Aber wenn Sie die richtige Leistung wählen, werden Sie weder frieren noch das Gefühl haben, unter einer Heizlampe zu stehen.
Die richtige Leistung festlegen
Die meisten dieser Lampen haben eine Leistung von 250 W bis 1200 W. Der Schlüssel liegt darin, diese Leistung an den tatsächlichen Raum anzupassen.
Wenn Sie einen kleinen Badezimmer haben (unter 4 m²), reicht eine Lampe mit einer Leistung von 250 W bis 400 W aus. Wenn Sie mehr Leistung verwenden, entstehen „heiße Punkte“ – Stellen, an denen es besonders heiß ist, während es an allen anderen Stellen kalt bleibt. Zudem verschwenden Sie damit nur Strom.
Für Ihr Hauptbadezimmer (etwa 6 m² bis 12 m²) sollten Sie eine Lampe mit einer Leistung von 600 W bis 1000 W verwenden. Verwenden Sie aber nicht die gesamte Leistung in einer einzigen Lampe. Es ist besser, die Leistung auf zwei oder drei Lampen aufzuteilen. Dadurch verteilt sich die Wärme besser im Raum. Zudem wird dadurch verhindert, dass das Quarzglas überhitzt – das bedeutet, dass die Lampen länger funktionieren.

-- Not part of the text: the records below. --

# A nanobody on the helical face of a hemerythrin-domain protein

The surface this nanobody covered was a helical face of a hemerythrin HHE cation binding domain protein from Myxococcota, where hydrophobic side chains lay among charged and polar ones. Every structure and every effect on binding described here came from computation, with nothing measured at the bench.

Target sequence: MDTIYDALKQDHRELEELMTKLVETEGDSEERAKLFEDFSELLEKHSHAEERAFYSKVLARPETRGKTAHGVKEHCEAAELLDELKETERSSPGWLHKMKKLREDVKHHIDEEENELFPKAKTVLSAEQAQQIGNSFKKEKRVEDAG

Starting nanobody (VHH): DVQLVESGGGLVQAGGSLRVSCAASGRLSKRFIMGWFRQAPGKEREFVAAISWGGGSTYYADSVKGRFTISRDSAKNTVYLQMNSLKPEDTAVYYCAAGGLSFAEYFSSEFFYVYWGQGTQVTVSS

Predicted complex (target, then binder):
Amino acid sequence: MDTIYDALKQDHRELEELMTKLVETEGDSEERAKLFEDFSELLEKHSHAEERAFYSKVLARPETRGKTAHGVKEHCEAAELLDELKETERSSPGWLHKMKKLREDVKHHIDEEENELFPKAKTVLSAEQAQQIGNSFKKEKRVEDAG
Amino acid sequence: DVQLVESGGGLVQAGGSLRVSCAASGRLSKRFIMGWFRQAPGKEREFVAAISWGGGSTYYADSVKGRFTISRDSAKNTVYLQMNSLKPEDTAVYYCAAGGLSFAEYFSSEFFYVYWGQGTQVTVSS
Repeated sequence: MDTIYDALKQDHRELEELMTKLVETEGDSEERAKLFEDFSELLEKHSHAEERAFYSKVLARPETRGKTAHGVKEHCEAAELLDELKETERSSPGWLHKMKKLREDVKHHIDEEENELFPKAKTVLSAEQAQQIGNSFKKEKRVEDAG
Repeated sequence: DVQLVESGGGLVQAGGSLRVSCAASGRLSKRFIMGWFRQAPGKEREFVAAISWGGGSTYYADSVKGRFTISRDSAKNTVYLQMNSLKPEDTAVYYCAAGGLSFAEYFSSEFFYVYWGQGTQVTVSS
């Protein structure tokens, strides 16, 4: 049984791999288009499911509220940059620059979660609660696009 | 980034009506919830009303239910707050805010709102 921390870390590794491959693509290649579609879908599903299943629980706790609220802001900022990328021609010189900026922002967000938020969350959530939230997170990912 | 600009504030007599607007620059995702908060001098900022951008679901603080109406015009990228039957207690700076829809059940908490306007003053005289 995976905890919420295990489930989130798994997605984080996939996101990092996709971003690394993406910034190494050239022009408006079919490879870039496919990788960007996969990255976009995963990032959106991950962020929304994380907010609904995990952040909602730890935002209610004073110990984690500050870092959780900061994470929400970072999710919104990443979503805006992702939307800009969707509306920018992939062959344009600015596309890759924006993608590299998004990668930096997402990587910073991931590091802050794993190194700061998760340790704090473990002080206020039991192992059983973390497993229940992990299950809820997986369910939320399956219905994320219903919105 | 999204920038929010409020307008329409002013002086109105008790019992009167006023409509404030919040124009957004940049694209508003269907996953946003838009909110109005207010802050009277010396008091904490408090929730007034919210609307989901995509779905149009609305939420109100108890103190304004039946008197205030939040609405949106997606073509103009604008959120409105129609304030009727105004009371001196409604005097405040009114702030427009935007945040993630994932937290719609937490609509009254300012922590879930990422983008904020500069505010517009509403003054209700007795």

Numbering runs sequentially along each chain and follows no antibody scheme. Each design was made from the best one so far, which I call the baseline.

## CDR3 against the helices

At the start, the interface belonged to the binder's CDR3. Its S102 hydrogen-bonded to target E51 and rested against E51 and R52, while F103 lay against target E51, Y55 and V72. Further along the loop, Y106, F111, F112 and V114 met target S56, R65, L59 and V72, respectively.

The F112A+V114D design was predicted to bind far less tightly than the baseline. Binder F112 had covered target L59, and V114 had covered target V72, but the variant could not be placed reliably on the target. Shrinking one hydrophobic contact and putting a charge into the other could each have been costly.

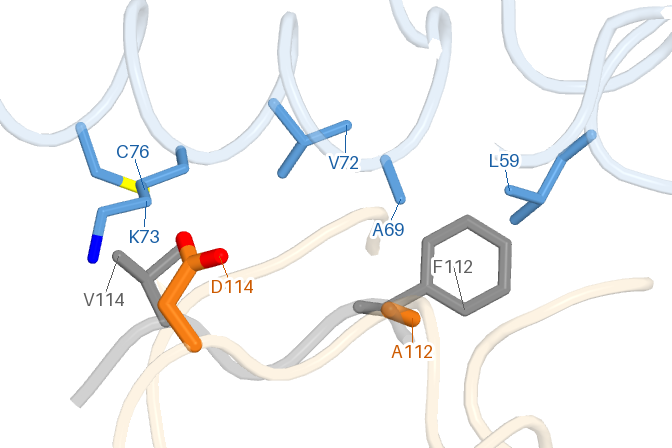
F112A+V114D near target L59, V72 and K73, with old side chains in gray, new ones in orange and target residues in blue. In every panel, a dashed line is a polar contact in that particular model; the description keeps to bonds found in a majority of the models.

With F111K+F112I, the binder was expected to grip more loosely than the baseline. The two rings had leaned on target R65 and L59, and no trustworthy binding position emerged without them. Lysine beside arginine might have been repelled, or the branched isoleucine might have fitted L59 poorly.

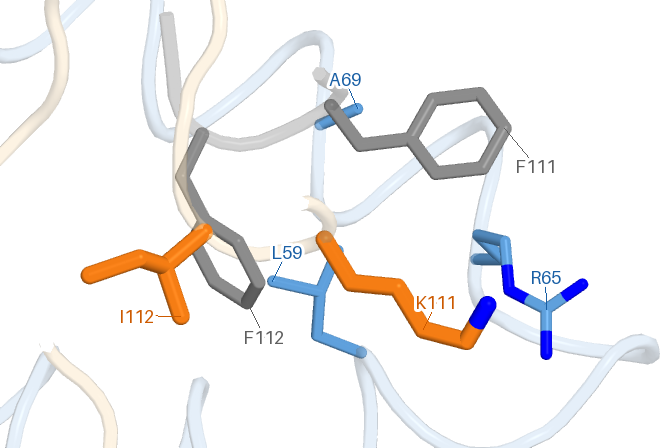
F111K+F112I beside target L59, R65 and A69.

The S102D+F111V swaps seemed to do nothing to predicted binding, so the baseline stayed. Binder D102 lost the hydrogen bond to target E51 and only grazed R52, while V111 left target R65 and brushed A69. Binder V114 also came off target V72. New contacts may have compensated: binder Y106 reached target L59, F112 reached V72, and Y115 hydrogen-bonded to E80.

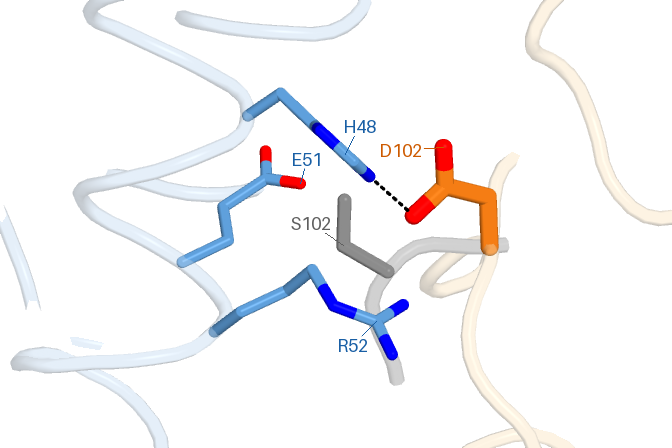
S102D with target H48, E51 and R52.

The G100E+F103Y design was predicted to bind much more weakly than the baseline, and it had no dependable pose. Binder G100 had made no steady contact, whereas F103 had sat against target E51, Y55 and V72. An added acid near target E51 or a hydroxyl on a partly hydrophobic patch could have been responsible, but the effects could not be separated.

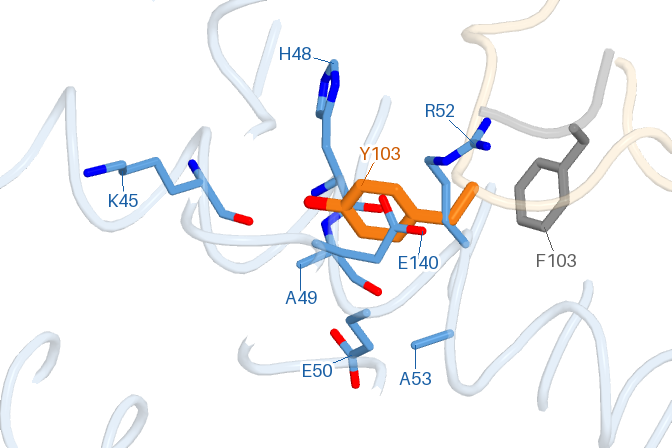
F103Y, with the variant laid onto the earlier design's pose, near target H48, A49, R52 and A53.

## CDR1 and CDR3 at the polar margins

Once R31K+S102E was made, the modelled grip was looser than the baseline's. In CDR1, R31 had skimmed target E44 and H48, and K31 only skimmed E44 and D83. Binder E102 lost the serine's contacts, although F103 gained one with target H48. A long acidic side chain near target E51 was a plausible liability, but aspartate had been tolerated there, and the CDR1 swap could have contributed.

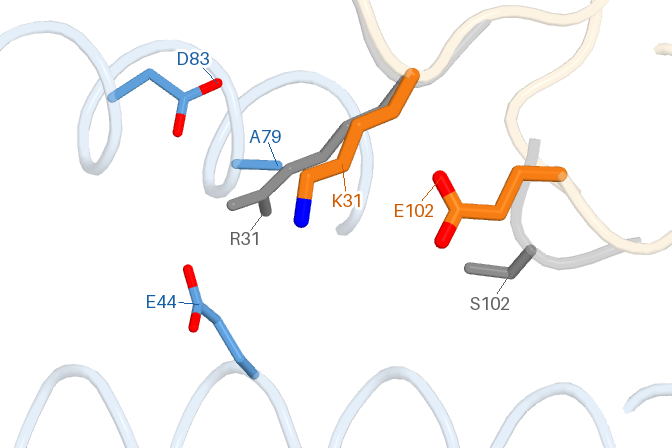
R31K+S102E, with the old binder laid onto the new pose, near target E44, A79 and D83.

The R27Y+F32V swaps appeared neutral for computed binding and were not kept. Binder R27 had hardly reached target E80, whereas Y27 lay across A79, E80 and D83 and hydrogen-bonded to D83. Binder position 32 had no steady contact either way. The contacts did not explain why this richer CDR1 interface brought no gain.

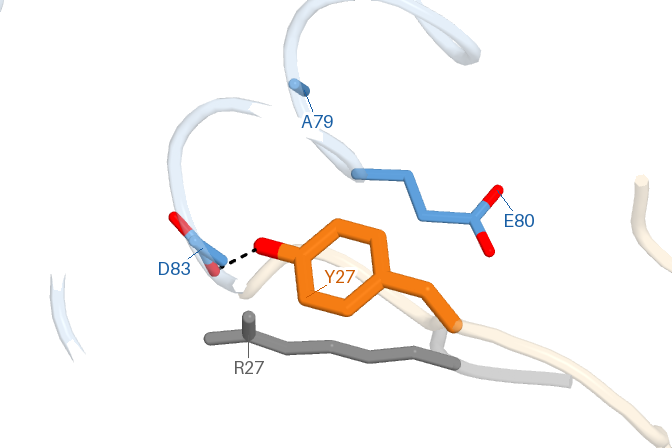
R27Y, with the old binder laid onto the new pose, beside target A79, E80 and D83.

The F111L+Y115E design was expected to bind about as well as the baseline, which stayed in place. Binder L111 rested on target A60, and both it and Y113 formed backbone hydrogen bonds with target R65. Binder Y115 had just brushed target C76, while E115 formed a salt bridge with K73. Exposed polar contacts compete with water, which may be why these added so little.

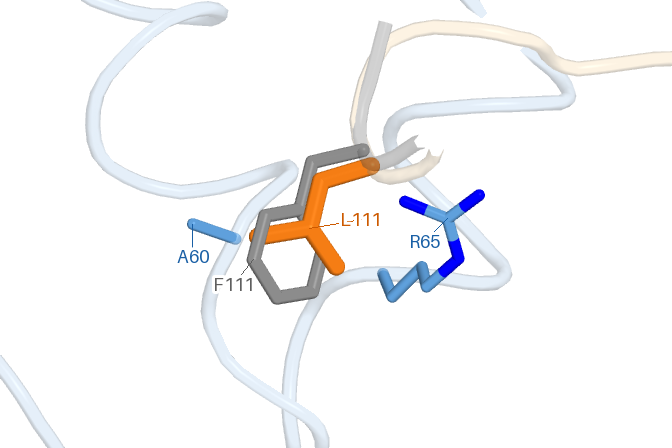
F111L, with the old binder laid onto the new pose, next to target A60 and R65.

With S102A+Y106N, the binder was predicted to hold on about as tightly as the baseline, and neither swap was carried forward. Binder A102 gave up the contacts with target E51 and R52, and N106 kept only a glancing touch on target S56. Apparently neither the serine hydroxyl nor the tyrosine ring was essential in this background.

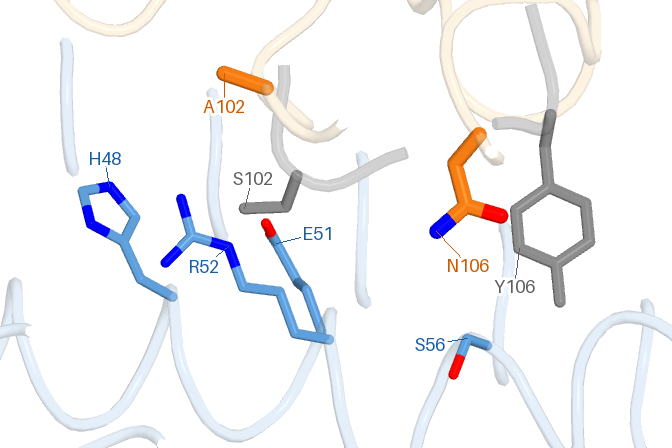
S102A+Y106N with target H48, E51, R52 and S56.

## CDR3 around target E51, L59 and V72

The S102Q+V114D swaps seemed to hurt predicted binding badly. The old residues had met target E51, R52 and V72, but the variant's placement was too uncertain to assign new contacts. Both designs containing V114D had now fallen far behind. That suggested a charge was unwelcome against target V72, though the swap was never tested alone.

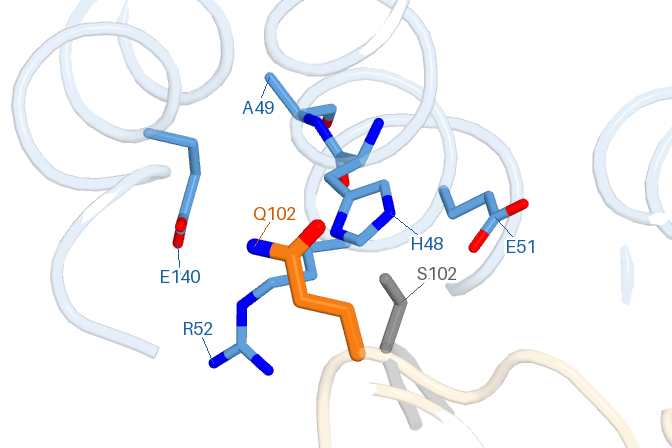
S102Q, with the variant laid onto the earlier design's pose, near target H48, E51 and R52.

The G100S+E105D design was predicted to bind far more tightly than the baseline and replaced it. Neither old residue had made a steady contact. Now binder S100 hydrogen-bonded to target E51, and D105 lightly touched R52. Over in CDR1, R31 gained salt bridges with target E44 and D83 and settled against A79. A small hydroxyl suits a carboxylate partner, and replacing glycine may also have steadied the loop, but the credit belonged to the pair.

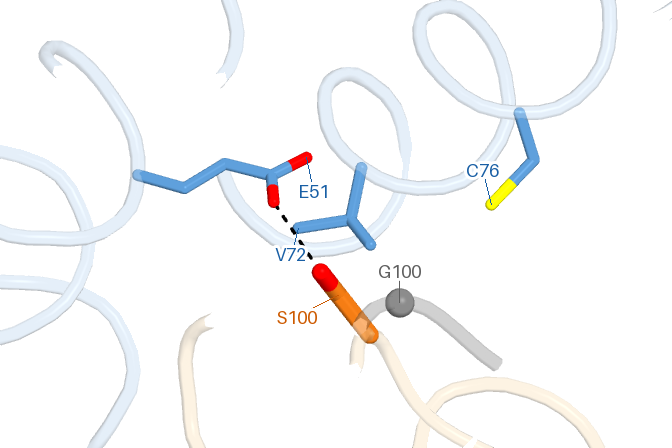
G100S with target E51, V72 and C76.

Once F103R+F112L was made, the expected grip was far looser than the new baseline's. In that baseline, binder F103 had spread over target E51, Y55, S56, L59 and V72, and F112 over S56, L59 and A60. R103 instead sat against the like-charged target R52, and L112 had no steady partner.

Wie der „Spiegel“-Teil funktioniert
Auf dem Quarzglas befindet sich eine reflektierende Schicht. Das dient nicht nur dem Äußeren. Tatsächlich fungiert sie wie ein Spiegel für die Wärme – sie lenkt die Strahlung nach vorne und nach unten auf Sie, anstatt sie in die Decke strömen zu lassen.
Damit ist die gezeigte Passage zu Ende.